Extreme cars, like the Lotus Seven and more recently the Ariel Atom, have always made history in what relates to dynamics and driving pleasure. KTM, a traditional Austrian motorcycle manufacturer, has decided last year to write its own name in this book with the X-Bow, its first adventure in the world of four wheels. And what an adventure it has proven to be with the official presentation of the first X-Bow ready for production, the special series Dallara.
Named after the Italian racing car specialist, the Dallara series will have only 100 units made in order to start production in great style. Not that the car needs this sort of thing, but any help for a beginner is always welcome. And what a beginner this little Austrian machine is: only 750 kg, a 2-litre TFSI engine made by Audi, delivering 240 cv and 310 Nm, a competition-tuned chassis (with the option of a motor racing chassis, that offers highly adjustable suspension) and the amazing looks that come along with it.
This profile allows the car to reach 100 km/h from 0 in 3.9 s. Fuel consumption, nonetheless, is only 13.3 km/l. This proves high performance cars that want to be environmentally friendly do not necessarily have to use hybrid technology. They only must lose weight! In X-Bow’s case, that weight includes the roof, the windshield and all sorts of comfort devices, such as air-conditioning (why for, in a roofless vehicle?) and radio, CD player or any other entertainment device. For the owner of such a car, music is the engine’s noise.

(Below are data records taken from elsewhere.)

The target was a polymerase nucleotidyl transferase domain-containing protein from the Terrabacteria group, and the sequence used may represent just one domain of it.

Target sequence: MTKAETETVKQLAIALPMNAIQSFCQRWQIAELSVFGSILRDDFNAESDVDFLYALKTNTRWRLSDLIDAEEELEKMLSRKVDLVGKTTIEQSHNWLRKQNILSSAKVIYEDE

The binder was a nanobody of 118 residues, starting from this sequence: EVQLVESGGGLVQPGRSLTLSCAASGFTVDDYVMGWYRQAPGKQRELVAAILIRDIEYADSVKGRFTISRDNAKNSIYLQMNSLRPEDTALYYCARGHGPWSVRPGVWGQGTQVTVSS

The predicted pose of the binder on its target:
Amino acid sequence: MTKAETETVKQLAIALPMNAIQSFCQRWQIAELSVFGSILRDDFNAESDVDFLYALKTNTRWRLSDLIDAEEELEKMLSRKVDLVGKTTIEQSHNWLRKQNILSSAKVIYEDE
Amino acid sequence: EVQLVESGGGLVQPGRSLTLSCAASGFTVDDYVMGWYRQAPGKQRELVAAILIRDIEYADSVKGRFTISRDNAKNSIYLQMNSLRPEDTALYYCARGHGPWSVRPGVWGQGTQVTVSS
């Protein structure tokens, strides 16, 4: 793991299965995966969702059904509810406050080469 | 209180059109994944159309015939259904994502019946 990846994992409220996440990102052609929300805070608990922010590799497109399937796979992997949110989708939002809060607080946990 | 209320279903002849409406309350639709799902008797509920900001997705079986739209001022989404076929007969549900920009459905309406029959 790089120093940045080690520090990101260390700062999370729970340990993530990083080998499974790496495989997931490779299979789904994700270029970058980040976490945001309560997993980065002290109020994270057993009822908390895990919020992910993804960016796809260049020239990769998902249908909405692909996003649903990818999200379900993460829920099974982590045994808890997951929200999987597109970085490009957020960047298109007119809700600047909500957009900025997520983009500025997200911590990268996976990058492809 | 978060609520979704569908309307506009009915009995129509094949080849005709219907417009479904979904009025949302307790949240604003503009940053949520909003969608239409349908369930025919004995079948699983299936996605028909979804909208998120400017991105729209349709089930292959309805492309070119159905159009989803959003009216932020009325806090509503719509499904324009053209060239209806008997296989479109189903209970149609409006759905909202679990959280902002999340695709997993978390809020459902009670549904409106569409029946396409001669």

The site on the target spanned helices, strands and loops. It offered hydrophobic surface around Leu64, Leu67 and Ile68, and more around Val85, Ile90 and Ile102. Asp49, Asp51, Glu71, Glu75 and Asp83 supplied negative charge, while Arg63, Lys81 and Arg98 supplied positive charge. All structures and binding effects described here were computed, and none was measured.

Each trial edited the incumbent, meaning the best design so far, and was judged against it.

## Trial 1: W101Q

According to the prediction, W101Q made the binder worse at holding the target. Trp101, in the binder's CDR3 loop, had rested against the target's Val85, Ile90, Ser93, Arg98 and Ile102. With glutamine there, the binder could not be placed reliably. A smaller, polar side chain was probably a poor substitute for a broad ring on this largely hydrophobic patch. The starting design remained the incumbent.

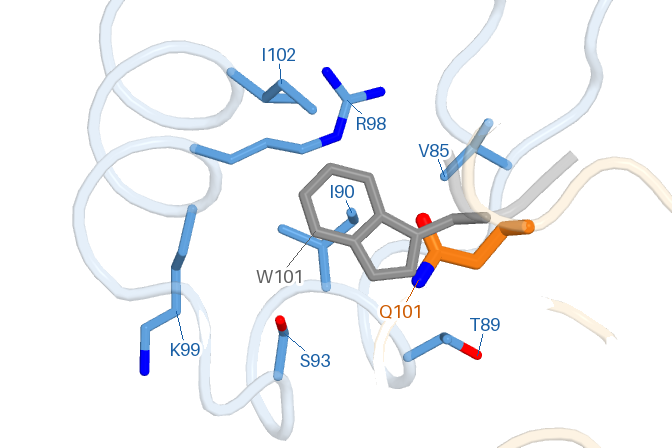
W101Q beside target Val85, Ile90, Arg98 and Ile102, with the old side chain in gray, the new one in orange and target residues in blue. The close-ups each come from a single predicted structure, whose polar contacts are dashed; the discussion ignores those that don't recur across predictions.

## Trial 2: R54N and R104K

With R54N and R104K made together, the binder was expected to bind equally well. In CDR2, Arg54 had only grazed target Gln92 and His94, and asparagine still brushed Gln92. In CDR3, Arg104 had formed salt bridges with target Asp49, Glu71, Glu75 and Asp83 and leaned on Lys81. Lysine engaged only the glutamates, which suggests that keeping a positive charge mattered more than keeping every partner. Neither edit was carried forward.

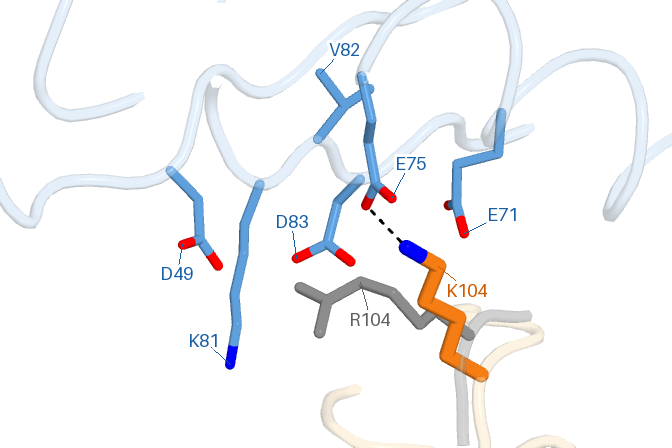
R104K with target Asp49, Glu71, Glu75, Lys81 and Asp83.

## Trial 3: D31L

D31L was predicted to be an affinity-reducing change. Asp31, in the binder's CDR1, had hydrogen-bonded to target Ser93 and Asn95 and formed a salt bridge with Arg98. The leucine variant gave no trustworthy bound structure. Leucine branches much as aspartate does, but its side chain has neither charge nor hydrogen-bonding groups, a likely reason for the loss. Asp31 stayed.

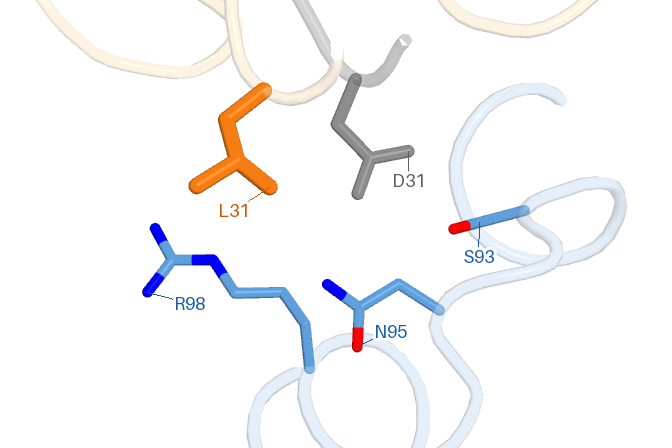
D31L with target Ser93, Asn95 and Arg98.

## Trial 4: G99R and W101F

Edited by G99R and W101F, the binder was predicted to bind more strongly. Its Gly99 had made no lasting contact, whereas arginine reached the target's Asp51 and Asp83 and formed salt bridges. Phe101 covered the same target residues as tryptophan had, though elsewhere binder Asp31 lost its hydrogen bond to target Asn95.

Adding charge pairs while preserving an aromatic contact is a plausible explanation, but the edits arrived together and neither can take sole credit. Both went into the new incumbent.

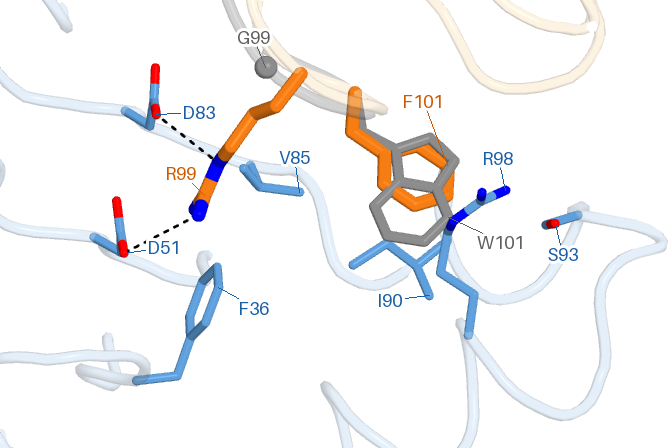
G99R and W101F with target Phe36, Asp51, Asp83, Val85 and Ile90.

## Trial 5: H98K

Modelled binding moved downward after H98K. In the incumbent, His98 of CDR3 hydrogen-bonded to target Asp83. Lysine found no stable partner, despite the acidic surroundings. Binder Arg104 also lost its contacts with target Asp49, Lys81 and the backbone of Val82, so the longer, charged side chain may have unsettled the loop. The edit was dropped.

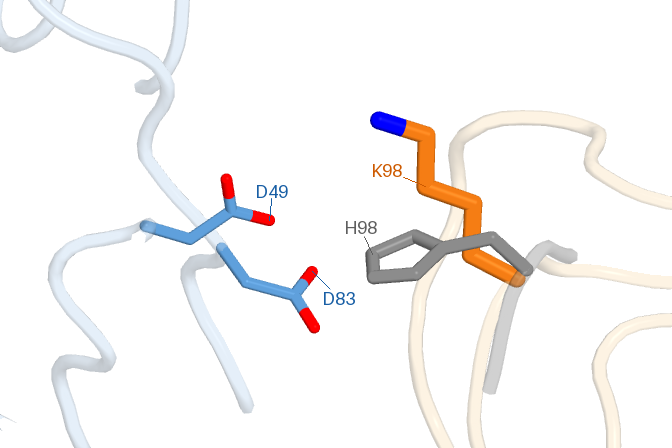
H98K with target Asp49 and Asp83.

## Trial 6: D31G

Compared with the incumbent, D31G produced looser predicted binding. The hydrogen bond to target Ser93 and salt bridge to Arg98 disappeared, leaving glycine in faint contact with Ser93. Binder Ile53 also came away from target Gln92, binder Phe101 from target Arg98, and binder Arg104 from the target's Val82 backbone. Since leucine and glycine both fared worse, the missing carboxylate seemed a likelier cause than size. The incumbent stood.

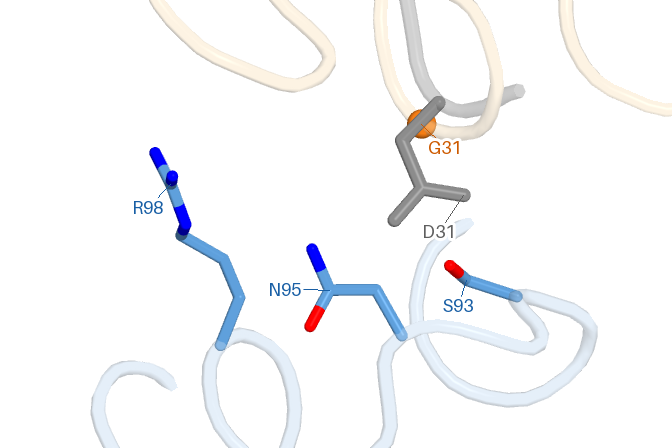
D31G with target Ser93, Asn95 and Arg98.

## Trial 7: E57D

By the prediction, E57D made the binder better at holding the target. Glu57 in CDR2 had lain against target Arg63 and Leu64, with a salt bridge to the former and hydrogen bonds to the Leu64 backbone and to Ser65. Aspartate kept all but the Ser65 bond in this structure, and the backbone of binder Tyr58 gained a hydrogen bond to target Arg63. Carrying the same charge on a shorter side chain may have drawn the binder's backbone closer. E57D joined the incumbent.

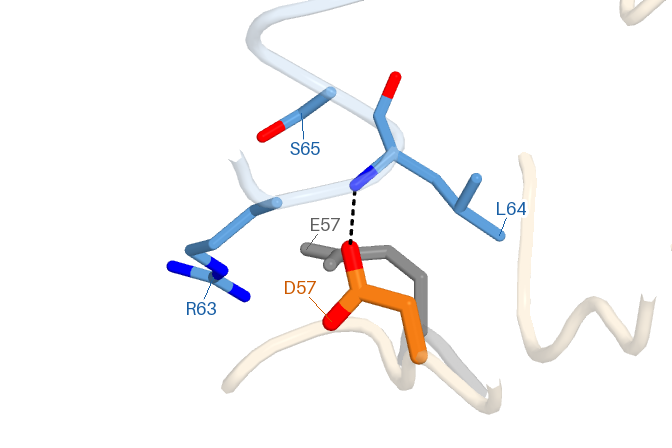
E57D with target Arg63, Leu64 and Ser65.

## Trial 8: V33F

The Dallara special series brings bodywork, aerodynamic parts and wheel mudguards in carbon, instead of plastic, quick release/locking device for the wheels, removable steering wheel, adjustable suspension, mechanical limited slip differential and a metal plaque with the serial number of the car in the interior. Almost needless to say, all 100 units have already been sold, what leaves anyone in love with the car only two choices: wait until someone sells its X-Bow Dallara or buy a “regular” X-Bow. Production starts in the middle of the year in Graz, Austria, and will reach 500 units in 2008. In the following years, it is expected to top 1,000 units annually, considering demand does not make it necessary to increase production. Good luck, rookie!